Problem statement =>
Only a slice of the listing below is wanted. Retype the lines from the one containing "Q: The target is an" through the one containing "What does the site look like?", exactly, both ends included.

.....

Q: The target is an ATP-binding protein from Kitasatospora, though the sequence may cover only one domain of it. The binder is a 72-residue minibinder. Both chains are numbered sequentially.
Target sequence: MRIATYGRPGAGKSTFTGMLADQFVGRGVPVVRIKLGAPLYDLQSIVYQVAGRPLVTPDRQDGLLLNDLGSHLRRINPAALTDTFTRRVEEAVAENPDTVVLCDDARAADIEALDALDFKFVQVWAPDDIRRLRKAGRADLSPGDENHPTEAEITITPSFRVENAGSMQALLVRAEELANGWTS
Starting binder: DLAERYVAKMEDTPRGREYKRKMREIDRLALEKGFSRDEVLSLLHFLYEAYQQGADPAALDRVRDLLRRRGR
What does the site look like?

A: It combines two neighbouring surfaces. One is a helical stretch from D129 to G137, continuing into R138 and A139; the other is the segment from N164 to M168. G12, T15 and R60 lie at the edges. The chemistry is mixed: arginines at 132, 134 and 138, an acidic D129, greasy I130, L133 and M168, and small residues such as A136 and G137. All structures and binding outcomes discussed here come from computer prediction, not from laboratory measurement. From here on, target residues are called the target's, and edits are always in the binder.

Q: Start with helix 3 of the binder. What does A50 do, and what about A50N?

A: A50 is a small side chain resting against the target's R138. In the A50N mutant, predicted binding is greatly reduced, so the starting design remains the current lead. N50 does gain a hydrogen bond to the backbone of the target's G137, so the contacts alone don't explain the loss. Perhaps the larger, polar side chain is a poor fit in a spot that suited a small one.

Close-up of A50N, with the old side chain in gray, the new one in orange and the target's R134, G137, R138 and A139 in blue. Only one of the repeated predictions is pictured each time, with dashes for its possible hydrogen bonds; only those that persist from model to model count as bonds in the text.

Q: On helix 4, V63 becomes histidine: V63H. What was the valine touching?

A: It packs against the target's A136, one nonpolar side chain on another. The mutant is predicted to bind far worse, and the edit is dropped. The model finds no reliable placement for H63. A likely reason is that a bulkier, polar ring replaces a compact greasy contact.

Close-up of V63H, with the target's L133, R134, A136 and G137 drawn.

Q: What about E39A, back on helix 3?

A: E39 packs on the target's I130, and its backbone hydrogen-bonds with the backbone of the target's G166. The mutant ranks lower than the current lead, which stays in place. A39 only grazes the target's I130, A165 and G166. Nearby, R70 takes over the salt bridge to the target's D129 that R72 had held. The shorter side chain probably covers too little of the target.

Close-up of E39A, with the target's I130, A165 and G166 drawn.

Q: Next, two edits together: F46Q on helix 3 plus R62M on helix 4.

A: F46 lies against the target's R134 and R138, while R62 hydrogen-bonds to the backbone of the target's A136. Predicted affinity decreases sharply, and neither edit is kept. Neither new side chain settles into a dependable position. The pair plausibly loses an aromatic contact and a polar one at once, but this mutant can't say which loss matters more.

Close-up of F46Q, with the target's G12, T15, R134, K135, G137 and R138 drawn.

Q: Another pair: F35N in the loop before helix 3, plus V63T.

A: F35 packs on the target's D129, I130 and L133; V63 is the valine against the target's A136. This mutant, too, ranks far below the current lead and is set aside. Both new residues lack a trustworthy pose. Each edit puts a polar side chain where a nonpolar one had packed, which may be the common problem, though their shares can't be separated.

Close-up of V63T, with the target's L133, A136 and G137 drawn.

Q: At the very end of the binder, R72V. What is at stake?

.....

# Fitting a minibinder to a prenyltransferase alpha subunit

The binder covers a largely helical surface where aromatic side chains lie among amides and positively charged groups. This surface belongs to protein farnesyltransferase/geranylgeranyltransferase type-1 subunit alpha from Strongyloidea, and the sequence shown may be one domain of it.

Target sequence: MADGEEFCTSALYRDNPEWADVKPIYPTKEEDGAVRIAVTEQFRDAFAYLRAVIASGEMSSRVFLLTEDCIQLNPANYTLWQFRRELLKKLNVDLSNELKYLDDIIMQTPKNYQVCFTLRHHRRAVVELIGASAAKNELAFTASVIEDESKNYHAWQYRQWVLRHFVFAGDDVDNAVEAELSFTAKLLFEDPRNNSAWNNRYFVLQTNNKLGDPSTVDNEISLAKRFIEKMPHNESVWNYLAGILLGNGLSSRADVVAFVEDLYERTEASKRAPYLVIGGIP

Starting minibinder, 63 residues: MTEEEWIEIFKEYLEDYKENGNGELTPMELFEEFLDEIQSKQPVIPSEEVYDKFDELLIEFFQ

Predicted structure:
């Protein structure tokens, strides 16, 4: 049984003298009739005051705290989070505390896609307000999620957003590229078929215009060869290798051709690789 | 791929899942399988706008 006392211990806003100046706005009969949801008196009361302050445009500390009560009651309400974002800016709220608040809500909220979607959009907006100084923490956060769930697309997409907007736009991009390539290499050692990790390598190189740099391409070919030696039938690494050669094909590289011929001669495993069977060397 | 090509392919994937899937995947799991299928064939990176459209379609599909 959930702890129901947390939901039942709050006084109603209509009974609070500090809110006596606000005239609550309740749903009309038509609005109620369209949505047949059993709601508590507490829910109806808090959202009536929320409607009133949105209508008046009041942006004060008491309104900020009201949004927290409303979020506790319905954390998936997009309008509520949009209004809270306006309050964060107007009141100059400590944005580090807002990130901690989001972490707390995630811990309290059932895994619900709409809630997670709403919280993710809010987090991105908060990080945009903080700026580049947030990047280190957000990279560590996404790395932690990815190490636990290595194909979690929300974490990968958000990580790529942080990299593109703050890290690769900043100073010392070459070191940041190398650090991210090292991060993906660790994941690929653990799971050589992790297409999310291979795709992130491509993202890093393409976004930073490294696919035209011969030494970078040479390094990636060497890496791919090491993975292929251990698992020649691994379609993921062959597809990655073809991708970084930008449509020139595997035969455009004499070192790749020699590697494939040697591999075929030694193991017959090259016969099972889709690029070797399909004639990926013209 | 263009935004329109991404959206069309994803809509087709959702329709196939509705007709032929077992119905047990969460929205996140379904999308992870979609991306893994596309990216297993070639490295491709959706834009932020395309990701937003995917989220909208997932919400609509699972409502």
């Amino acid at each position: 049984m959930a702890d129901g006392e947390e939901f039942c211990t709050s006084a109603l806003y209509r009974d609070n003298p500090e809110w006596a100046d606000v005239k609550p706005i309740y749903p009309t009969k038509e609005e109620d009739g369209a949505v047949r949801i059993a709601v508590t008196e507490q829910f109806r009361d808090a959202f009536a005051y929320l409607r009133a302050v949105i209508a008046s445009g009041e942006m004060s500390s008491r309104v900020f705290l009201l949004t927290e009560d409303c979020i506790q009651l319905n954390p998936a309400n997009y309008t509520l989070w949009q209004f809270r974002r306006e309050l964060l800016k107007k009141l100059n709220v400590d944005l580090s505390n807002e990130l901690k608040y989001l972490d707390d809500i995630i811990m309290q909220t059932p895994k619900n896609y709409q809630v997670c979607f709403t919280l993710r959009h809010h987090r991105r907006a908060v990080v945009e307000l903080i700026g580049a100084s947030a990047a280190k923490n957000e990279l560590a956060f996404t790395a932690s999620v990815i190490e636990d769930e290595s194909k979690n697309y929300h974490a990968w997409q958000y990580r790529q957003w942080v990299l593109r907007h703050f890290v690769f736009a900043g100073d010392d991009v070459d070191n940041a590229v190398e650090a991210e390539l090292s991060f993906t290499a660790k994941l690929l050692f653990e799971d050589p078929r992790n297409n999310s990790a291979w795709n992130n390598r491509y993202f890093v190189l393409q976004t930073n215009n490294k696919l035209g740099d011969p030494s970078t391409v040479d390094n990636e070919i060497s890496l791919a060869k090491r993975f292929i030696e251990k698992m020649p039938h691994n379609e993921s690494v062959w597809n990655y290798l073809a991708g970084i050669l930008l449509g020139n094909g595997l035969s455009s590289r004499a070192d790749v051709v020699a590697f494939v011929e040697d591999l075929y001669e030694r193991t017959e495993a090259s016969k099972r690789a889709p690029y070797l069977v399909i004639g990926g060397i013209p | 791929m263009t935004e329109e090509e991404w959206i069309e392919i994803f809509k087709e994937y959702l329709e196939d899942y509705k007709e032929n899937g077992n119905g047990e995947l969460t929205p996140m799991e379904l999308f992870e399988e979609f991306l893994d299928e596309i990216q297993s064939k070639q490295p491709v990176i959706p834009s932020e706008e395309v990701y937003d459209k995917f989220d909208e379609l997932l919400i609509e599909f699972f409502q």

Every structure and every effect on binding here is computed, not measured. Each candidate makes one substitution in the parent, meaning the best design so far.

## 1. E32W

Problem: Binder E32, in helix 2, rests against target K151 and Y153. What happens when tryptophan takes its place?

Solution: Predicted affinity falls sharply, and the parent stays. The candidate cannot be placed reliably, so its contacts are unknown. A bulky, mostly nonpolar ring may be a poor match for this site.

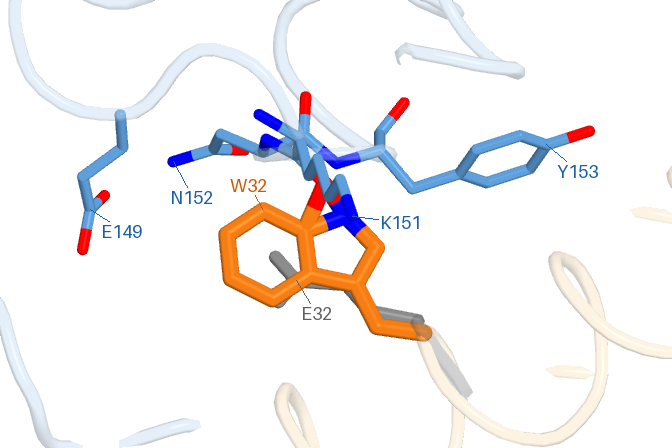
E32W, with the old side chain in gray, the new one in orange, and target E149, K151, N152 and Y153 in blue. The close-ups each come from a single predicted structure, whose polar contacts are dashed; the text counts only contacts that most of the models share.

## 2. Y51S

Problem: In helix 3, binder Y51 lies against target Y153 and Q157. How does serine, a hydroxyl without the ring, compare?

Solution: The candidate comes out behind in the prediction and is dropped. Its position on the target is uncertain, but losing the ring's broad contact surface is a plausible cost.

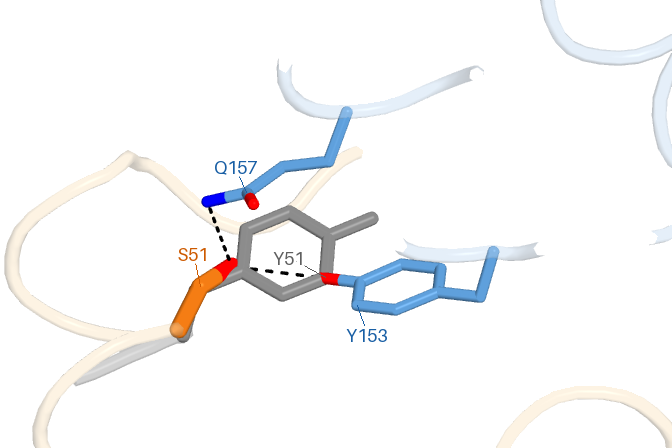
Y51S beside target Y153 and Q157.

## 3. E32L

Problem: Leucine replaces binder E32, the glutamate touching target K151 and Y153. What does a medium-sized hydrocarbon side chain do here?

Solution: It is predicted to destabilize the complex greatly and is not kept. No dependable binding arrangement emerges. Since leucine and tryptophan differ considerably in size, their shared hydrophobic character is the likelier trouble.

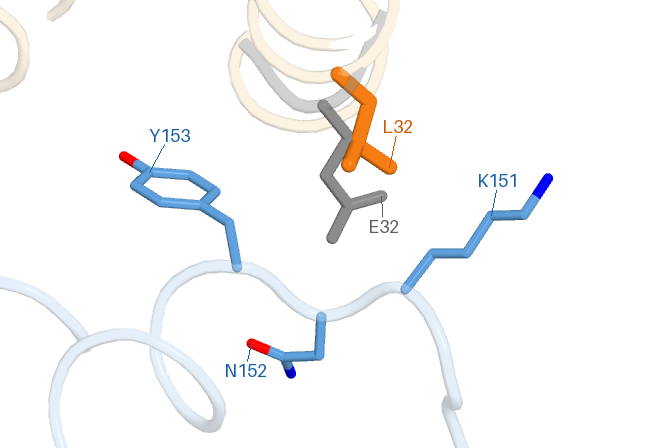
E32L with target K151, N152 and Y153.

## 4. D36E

.....

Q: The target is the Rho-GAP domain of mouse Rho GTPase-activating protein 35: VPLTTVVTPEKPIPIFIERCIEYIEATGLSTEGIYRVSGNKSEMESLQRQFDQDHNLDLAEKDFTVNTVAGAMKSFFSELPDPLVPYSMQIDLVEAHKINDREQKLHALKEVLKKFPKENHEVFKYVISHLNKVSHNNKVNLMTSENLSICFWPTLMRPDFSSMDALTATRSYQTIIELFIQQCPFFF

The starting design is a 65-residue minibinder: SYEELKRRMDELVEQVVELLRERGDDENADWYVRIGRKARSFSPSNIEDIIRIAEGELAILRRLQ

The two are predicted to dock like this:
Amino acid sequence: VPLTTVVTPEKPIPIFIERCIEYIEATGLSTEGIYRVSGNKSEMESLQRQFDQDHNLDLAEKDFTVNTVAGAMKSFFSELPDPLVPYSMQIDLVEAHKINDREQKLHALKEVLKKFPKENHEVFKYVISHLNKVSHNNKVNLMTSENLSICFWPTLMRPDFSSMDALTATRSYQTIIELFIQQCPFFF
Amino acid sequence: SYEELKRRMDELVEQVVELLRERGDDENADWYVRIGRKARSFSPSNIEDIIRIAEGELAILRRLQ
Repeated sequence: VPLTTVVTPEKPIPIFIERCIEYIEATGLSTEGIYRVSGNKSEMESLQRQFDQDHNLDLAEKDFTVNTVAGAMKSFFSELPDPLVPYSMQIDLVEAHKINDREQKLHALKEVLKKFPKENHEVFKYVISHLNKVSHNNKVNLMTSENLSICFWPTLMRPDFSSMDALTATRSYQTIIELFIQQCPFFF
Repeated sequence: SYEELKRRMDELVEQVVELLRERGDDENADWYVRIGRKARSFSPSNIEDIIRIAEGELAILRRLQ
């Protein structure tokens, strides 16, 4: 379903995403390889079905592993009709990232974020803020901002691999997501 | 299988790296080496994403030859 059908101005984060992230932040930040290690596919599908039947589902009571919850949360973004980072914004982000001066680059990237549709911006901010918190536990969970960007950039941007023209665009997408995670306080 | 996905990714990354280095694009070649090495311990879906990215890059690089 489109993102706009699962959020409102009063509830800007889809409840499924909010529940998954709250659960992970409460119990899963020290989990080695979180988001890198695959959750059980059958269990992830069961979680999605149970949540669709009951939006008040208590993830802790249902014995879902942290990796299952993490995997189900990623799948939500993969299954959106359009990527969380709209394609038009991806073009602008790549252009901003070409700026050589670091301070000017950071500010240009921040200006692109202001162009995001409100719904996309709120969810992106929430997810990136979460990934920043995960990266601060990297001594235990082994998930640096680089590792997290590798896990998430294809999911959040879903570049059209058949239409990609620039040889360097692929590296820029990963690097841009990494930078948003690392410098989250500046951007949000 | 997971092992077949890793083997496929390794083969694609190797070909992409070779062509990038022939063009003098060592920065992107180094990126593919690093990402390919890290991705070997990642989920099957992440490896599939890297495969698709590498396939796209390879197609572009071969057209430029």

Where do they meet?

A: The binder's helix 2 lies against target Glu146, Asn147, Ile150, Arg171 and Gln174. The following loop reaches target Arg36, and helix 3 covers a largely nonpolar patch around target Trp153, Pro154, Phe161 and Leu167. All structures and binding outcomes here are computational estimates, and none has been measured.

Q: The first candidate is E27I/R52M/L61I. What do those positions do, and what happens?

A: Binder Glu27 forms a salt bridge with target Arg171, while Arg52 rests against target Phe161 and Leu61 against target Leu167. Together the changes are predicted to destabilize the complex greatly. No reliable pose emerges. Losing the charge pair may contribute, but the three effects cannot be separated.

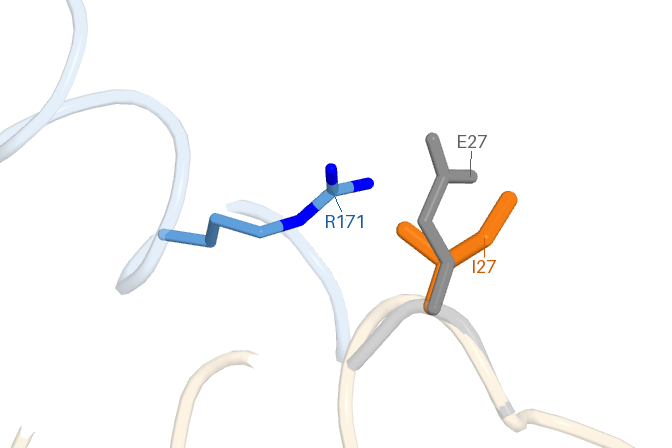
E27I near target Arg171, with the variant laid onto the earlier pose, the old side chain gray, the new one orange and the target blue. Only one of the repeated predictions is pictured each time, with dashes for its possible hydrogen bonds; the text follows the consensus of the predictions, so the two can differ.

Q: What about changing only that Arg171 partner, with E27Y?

.....

Completed exercise =>
Q: The target is an ATP-binding protein from Kitasatospora, though the sequence may cover only one domain of it. The binder is a 72-residue minibinder. Both chains are numbered sequentially.
Target sequence: MRIATYGRPGAGKSTFTGMLADQFVGRGVPVVRIKLGAPLYDLQSIVYQVAGRPLVTPDRQDGLLLNDLGSHLRRINPAALTDTFTRRVEEAVAENPDTVVLCDDARAADIEALDALDFKFVQVWAPDDIRRLRKAGRADLSPGDENHPTEAEITITPSFRVENAGSMQALLVRAEELANGWTS
Starting binder: DLAERYVAKMEDTPRGREYKRKMREIDRLALEKGFSRDEVLSLLHFLYEAYQQGADPAALDRVRDLLRRRGR
What does the site look like?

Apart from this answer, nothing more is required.